Follow-up 5: How do you find every foreign key and hidden reference?
Query PostgreSQL catalogs for foreign keys whose referenced relation is customer_contacts, then inspect views, triggers, CDC consumers, search indexes, data exports, and application schemas for stored contact IDs. Declared foreign keys provide enforceable evidence; ownership documentation and code search cover application-level references. The delete gate lists every discovered consumer and its reconciliation check.
Follow-up 6: What if repointing events violates a child unique constraint?
Pause before updating. The collision means two child rows become equal after their parent IDs converge. Define whether they are duplicate events, distinct observations that need a new key, or a data conflict.
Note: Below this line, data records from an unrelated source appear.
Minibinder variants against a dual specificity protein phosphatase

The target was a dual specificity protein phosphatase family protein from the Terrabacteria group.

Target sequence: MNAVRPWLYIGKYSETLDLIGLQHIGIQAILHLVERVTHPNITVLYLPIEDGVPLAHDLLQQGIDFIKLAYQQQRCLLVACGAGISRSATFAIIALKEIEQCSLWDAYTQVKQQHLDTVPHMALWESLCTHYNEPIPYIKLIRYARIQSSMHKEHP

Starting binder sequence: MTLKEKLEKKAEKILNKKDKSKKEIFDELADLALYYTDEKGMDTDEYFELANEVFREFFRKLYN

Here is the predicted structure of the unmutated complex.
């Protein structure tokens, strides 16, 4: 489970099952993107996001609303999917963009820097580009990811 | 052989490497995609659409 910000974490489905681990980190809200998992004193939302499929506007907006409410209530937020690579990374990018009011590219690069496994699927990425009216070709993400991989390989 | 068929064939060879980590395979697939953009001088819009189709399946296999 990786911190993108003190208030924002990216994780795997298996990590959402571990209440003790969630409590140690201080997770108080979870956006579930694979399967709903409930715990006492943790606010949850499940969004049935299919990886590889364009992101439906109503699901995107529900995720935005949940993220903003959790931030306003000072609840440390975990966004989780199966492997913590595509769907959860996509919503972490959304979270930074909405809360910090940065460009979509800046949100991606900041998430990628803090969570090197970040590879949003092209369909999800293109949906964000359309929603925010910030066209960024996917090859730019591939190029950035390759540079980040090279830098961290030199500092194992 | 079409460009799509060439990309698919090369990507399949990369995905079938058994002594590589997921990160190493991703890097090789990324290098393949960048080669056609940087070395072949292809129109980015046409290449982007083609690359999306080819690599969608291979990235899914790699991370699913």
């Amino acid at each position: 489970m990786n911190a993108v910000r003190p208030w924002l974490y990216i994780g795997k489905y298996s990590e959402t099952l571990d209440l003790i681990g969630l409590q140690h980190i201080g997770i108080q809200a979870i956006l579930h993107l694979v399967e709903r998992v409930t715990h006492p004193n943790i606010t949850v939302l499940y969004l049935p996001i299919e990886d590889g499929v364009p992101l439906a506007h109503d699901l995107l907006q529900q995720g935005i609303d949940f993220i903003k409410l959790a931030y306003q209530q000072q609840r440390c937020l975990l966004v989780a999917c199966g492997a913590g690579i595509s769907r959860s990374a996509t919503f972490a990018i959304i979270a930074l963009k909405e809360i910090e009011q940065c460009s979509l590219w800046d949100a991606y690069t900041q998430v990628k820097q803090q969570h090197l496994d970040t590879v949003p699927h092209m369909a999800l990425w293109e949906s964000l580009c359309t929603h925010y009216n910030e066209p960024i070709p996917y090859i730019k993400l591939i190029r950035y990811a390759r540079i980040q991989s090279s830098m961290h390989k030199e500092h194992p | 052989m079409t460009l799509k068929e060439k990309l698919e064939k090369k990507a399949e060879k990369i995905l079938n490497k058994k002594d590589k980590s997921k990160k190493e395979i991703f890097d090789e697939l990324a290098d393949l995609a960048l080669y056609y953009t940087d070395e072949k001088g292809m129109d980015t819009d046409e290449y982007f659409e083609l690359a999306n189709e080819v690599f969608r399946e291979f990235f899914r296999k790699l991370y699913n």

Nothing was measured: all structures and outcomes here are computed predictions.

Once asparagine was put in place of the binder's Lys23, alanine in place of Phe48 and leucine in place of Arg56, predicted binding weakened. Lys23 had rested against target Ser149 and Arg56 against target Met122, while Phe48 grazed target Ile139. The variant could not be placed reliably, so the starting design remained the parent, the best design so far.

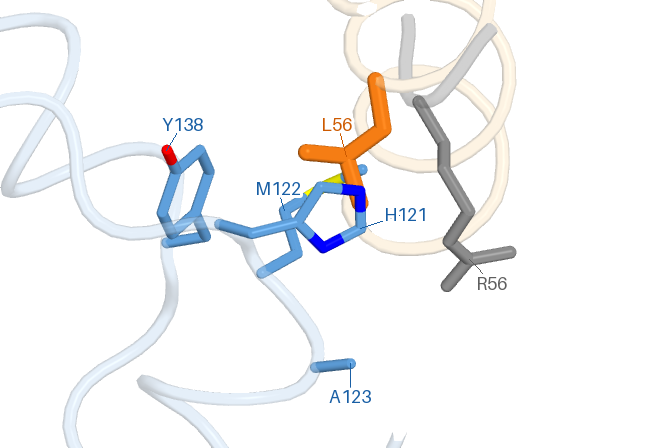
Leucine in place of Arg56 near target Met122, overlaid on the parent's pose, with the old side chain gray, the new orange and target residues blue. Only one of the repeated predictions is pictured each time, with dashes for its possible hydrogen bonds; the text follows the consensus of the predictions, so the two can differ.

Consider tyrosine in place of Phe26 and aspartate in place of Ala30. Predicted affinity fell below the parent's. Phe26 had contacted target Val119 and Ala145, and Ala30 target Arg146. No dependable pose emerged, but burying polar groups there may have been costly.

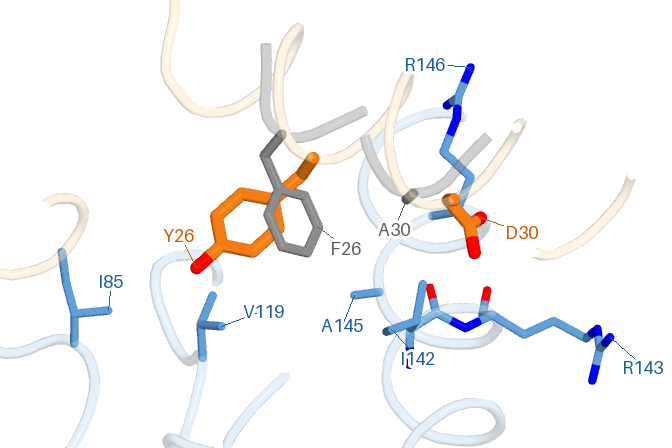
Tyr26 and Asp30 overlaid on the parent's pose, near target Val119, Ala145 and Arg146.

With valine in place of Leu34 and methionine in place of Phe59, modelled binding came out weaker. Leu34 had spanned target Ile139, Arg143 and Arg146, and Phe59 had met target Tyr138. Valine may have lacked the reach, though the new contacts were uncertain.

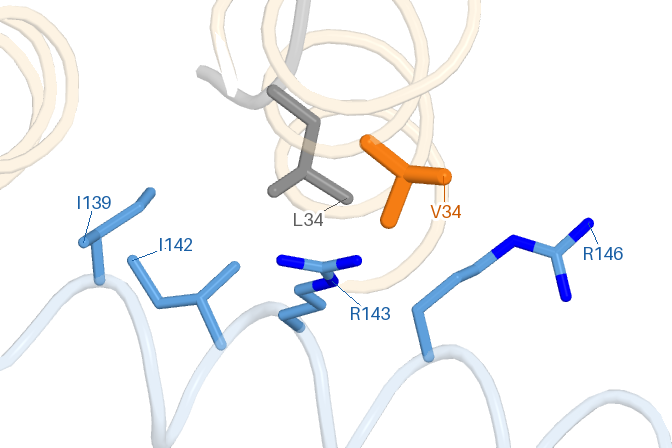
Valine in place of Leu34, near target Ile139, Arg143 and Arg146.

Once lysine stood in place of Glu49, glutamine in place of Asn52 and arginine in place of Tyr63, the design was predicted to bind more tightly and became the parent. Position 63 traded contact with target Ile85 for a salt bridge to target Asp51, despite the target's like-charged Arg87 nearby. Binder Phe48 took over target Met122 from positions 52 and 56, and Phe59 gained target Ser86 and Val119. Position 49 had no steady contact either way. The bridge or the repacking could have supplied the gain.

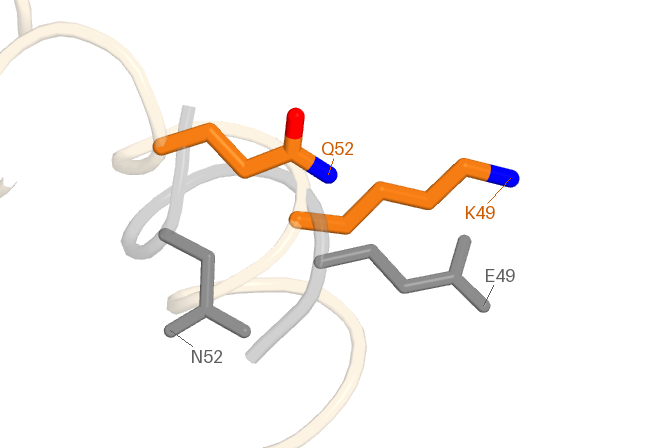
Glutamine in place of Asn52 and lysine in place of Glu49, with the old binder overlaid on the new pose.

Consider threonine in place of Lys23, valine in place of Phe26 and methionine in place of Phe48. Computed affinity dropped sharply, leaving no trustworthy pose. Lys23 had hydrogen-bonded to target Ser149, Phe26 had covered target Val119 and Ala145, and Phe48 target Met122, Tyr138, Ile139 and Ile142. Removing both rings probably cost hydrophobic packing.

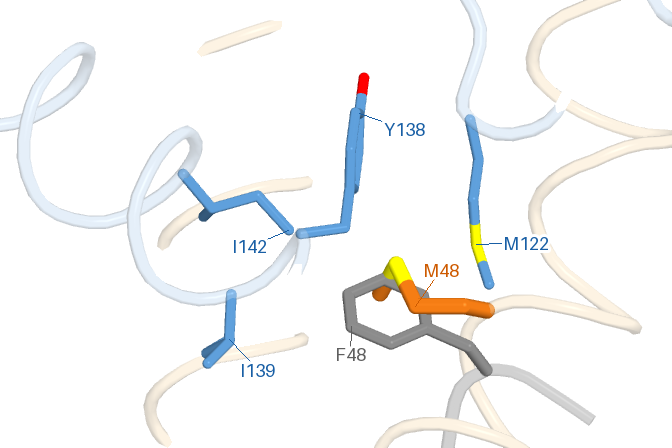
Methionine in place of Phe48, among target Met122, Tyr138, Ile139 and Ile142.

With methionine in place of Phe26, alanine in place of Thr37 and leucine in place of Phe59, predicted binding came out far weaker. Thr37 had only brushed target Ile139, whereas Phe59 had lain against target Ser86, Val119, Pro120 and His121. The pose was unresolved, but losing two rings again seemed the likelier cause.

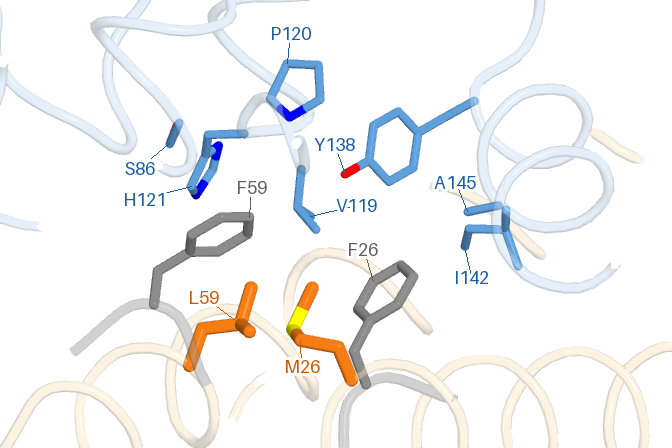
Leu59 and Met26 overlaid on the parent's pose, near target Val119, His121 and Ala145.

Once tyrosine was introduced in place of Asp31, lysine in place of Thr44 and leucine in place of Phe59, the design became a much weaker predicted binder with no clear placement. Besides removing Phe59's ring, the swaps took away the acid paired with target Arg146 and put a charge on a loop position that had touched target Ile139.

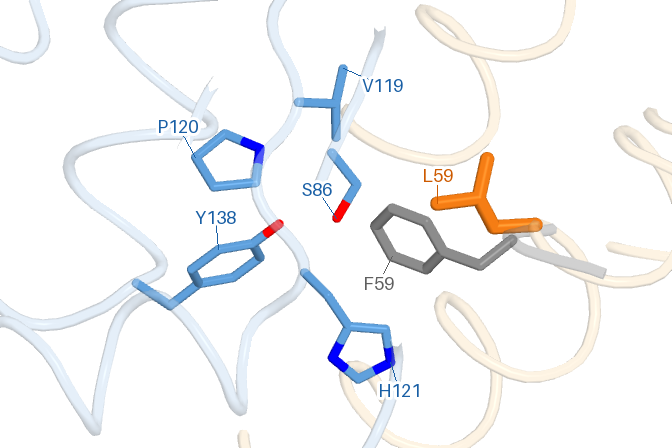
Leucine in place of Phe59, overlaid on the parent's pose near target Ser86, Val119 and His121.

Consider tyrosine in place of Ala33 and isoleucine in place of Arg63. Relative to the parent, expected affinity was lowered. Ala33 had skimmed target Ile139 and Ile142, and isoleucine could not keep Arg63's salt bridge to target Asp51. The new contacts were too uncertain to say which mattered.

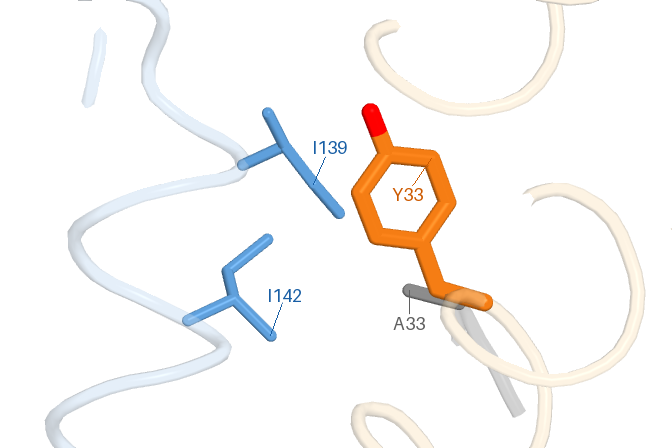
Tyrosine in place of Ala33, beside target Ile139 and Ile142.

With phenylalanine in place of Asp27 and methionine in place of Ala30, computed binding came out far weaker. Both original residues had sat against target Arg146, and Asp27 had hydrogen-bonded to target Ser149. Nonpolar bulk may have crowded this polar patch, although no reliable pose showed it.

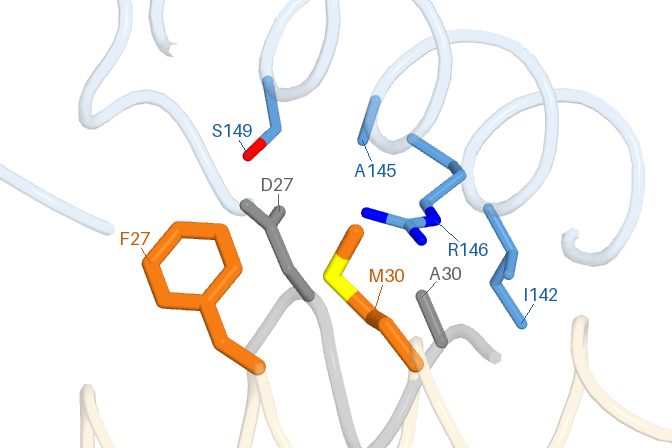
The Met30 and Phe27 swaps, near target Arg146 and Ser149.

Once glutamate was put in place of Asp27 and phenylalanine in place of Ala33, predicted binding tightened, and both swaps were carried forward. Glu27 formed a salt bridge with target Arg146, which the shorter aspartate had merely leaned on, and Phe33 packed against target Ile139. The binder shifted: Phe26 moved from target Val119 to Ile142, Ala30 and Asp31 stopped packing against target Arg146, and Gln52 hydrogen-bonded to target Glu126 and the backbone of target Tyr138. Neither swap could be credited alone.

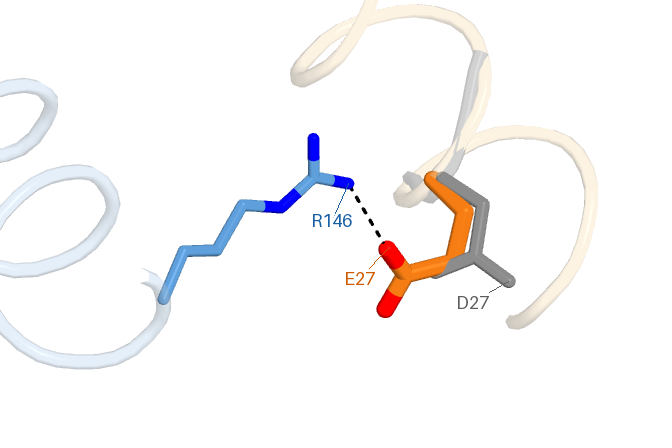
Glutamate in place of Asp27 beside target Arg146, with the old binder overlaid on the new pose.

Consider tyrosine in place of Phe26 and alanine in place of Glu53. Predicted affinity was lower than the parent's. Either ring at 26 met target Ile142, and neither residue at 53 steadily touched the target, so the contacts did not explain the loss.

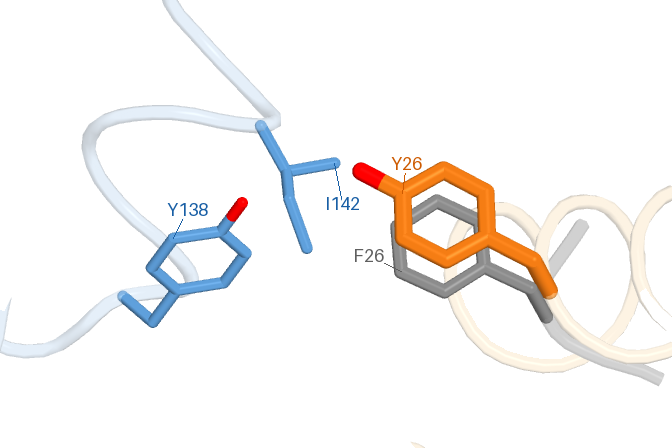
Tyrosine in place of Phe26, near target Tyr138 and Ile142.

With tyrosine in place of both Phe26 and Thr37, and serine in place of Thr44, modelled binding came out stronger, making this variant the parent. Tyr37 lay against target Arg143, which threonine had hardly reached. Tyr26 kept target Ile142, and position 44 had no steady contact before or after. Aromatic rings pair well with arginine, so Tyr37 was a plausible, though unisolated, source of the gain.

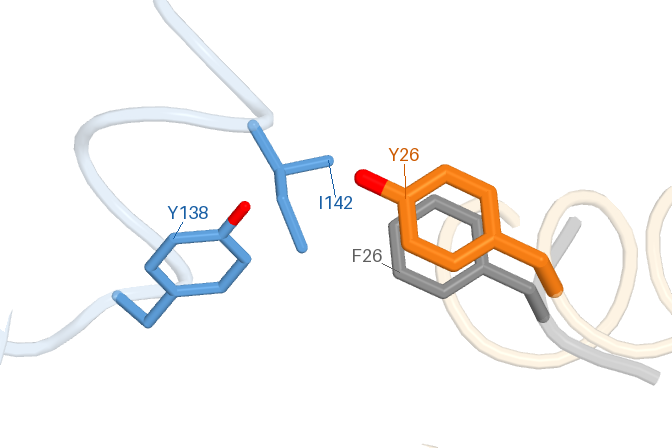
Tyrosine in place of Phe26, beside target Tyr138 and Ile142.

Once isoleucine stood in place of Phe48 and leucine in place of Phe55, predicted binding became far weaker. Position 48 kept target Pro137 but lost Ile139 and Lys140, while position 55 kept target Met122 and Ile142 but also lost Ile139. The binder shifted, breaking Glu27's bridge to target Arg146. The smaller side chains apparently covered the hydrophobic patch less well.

Materialize collision groups, archive them, and apply a deterministic merge or rejection rule before repointing. Dropping the child constraint changes business semantics and is not a repair plan.
Follow-up 7: How do you prove the selected winner was the latest after the table changed during a long run?
The map proves the winner under its recorded snapshot or run boundary, not under unlimited future writes. Guard writers so later operations update the mapped canonical row, record a source version, and perform a final delta scan before uniqueness handoff. If business rules require a later update to replace the payload, update the winner; do not create another physical contact. State the temporal guarantee in the audit record.